I went home in May my heart heavy feeling the loss of Miguel as if I was in a desert without an oasis. I went to my graduation in June, feeling lonely and abandoned. The tears didn’t stop pouring from me. My family knew I must go back, they knew what the loss of Him was doing to me. They knew that if I stayed at home I would break and crumble. They knew He was my One. The One. After questioning me about my motivations, they understood, they knew I would make the right choices. They trusted me as always and supported my decision to go back to Him.
With my parents’ blessings, I searched for a Graduate program and a grant to go back to Scotland as desperately as one would look for a sip of water in the Sahara. I was always an excellent student and my professors liked me. I was given high recommendations and my test scores were exemplary. I had what was needed, and mostly I was motivated. All who interviewed me, thought I was motivated by my love for my art, for my passion for design, my desire to reside again in the beautiful Arts and Crafts Style of Glasgow to study furniture and history.

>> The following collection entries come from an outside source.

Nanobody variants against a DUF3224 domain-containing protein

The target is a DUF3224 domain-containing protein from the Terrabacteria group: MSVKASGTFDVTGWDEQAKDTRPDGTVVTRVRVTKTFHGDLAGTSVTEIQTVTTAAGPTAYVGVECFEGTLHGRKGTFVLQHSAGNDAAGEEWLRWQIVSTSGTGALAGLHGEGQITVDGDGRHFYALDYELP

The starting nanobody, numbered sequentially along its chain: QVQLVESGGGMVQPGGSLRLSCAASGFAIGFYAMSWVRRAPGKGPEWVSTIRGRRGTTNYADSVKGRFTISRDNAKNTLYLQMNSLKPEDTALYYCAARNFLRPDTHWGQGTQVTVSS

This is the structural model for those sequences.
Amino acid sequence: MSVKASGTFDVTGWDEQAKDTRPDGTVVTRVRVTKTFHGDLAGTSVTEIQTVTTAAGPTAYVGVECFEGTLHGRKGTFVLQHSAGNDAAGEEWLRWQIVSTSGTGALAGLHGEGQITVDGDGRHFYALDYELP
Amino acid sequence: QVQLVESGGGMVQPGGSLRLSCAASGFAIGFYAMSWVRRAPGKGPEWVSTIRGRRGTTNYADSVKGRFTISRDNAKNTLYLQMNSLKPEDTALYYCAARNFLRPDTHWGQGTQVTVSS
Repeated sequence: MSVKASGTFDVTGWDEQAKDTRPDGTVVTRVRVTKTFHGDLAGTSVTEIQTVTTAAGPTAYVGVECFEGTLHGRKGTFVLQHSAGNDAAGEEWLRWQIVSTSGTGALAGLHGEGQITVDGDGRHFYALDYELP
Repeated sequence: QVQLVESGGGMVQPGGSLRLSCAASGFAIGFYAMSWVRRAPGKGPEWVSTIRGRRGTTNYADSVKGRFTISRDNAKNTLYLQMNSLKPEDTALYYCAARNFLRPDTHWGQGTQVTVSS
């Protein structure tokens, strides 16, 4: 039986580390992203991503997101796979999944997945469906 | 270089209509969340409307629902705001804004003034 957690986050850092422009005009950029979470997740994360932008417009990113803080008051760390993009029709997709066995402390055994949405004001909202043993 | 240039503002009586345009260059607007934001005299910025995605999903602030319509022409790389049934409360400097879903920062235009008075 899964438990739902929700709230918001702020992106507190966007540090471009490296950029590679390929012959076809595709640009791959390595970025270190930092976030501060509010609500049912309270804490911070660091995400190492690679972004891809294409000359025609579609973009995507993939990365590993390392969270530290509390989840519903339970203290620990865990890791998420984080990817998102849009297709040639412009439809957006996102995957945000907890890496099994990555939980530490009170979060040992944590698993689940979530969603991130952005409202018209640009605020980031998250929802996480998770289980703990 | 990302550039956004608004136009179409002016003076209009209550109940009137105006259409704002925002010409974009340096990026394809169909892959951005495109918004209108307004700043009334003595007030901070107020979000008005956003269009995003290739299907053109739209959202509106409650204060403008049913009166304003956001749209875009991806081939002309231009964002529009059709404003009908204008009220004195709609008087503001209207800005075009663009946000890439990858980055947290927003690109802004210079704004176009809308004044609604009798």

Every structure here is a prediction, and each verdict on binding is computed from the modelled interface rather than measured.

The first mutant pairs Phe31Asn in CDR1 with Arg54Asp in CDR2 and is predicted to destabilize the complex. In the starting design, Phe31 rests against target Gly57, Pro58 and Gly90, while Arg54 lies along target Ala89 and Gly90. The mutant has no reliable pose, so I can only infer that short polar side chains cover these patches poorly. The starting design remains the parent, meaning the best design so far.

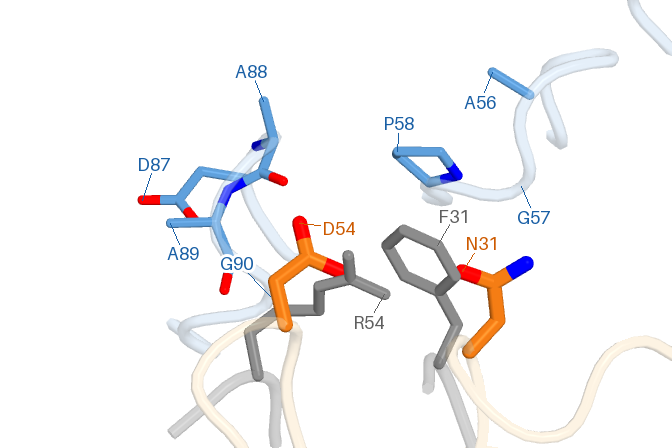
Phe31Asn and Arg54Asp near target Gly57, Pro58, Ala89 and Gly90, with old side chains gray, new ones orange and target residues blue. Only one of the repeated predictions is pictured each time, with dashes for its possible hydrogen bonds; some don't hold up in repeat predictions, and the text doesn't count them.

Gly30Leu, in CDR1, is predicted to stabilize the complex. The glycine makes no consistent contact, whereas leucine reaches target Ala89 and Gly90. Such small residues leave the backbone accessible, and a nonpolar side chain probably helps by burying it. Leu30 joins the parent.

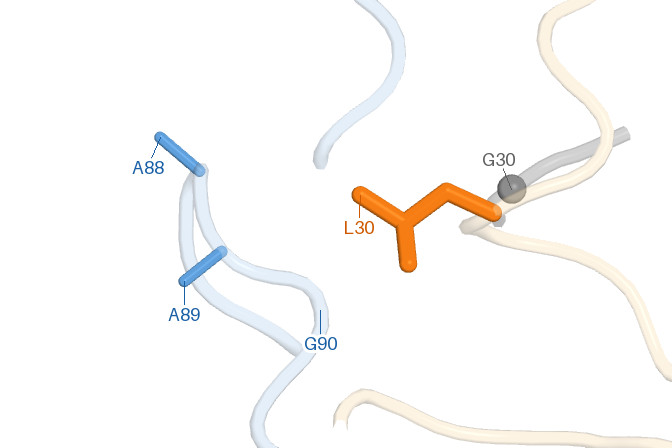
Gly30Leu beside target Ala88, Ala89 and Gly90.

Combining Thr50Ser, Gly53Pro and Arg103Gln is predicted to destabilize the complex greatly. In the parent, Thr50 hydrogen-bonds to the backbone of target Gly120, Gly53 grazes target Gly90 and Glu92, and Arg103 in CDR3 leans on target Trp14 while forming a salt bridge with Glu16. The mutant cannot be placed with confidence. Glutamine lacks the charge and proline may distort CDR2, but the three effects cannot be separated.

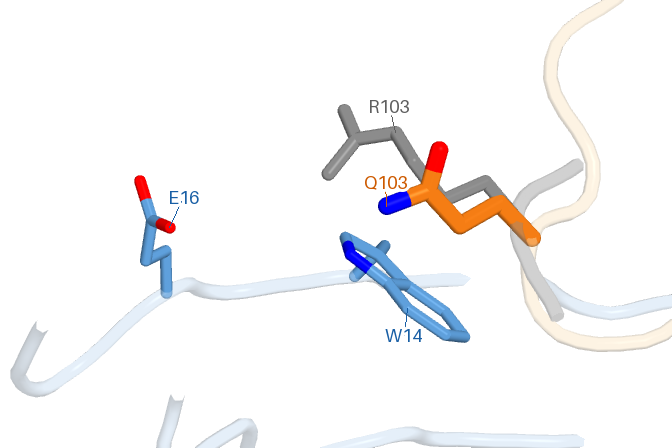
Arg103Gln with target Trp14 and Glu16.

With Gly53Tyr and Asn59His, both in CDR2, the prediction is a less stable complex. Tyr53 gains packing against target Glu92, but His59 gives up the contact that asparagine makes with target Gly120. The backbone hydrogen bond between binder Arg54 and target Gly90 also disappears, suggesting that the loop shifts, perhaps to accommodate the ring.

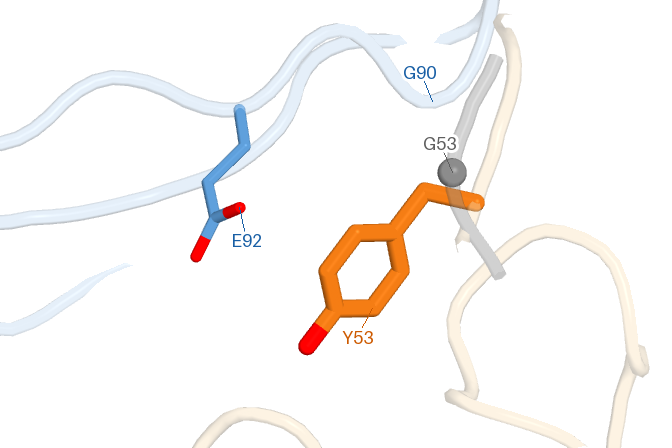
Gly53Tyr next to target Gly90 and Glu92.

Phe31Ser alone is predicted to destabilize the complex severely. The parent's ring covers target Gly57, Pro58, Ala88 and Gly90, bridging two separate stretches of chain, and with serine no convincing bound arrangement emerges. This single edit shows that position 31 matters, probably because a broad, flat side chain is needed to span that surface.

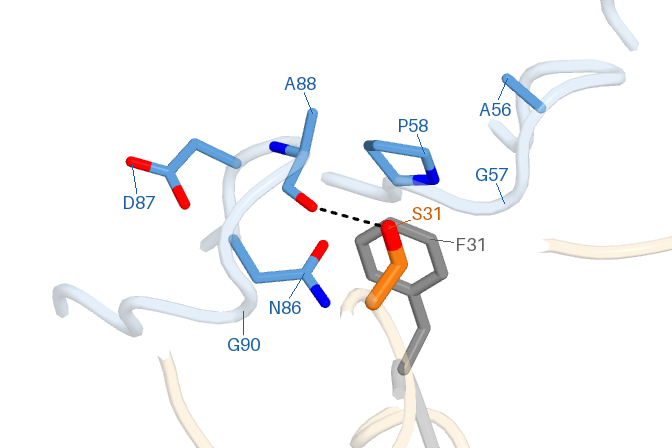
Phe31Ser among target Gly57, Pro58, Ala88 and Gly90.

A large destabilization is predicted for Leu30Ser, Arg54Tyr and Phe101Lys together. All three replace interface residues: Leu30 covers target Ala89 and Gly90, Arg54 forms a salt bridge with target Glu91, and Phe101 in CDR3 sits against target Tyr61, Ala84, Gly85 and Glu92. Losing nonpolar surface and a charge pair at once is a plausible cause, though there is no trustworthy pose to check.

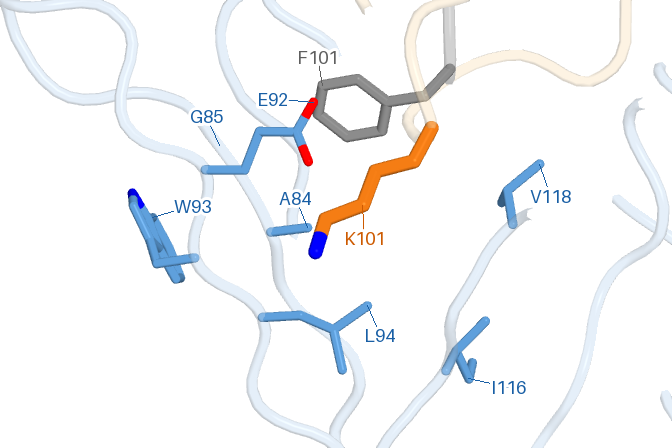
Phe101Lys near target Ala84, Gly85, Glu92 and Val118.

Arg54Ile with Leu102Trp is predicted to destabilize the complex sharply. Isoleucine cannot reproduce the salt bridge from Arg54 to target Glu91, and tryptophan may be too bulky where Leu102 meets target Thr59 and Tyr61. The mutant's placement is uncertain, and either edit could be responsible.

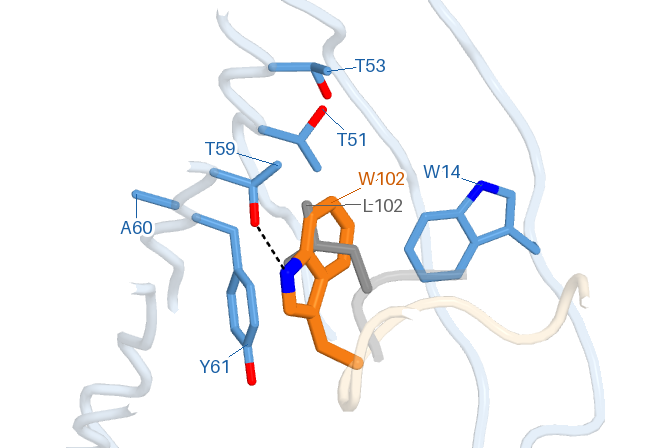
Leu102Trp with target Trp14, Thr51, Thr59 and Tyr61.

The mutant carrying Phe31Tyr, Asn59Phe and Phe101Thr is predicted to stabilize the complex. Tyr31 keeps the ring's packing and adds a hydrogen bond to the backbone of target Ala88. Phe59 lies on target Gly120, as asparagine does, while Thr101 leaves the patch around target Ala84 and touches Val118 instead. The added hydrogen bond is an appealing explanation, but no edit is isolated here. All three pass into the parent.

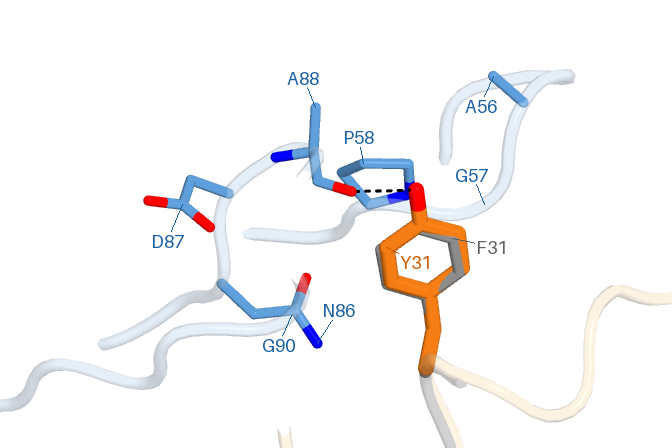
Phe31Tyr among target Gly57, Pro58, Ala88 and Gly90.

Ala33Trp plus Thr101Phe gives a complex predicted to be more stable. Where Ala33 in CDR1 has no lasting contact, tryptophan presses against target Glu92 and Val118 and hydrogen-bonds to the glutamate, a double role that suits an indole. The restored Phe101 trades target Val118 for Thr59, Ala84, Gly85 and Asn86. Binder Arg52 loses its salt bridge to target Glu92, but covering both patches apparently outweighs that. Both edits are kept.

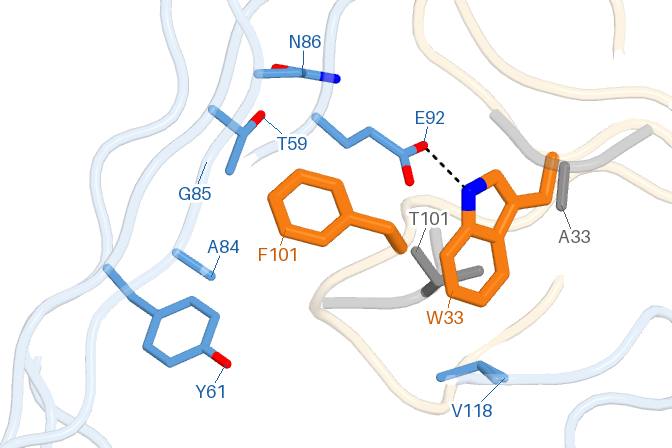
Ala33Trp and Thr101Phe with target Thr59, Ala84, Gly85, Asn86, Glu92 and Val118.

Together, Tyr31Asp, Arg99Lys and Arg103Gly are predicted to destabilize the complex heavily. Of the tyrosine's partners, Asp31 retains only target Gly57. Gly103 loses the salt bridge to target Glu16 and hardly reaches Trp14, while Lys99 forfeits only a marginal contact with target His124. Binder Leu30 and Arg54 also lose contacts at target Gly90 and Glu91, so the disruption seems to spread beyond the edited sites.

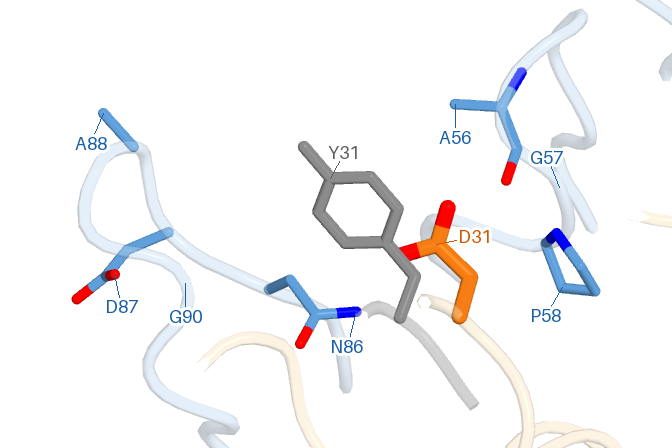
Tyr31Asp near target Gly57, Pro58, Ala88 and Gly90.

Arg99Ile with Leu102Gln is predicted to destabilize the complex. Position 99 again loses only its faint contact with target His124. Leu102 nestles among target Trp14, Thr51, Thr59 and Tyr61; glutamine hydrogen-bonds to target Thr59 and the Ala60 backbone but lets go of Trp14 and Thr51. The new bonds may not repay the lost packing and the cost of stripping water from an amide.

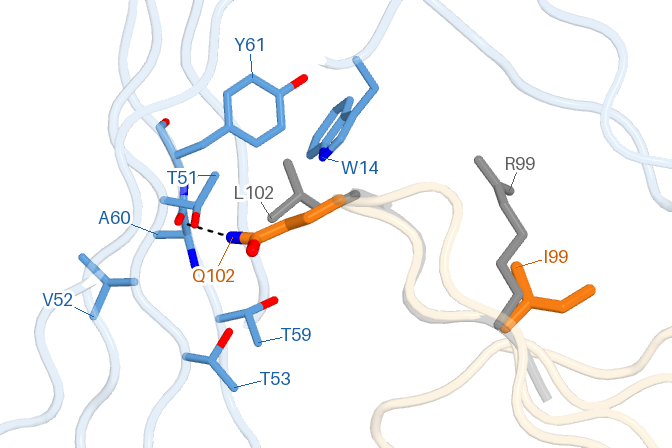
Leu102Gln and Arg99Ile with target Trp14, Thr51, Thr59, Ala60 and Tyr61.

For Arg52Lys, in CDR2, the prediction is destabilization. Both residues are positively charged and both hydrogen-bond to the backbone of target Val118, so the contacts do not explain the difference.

They didn’t know it was my need for Miguel's hand on my flesh, my desperation for his kiss on my lips, the wanton lust for his body in mine which motivated me. While answering mundane questions about my studies or my future plans, I had in my mind the thoughts of how I may please Miguel with a single finger or my lips on his cock tip. I was thinking of ways I could make His skin ripple with my touch or breath. I felt drawn to Him as a compass finds true north. He sent me missives daily in his neatly formed script, telling me how me misses me, misses my body and my touch. His words in English were misspelled and crossed out in neat lines, where he corrected his grammar. The words were always the same. “My love, my darling. Mine, come back to me soon.”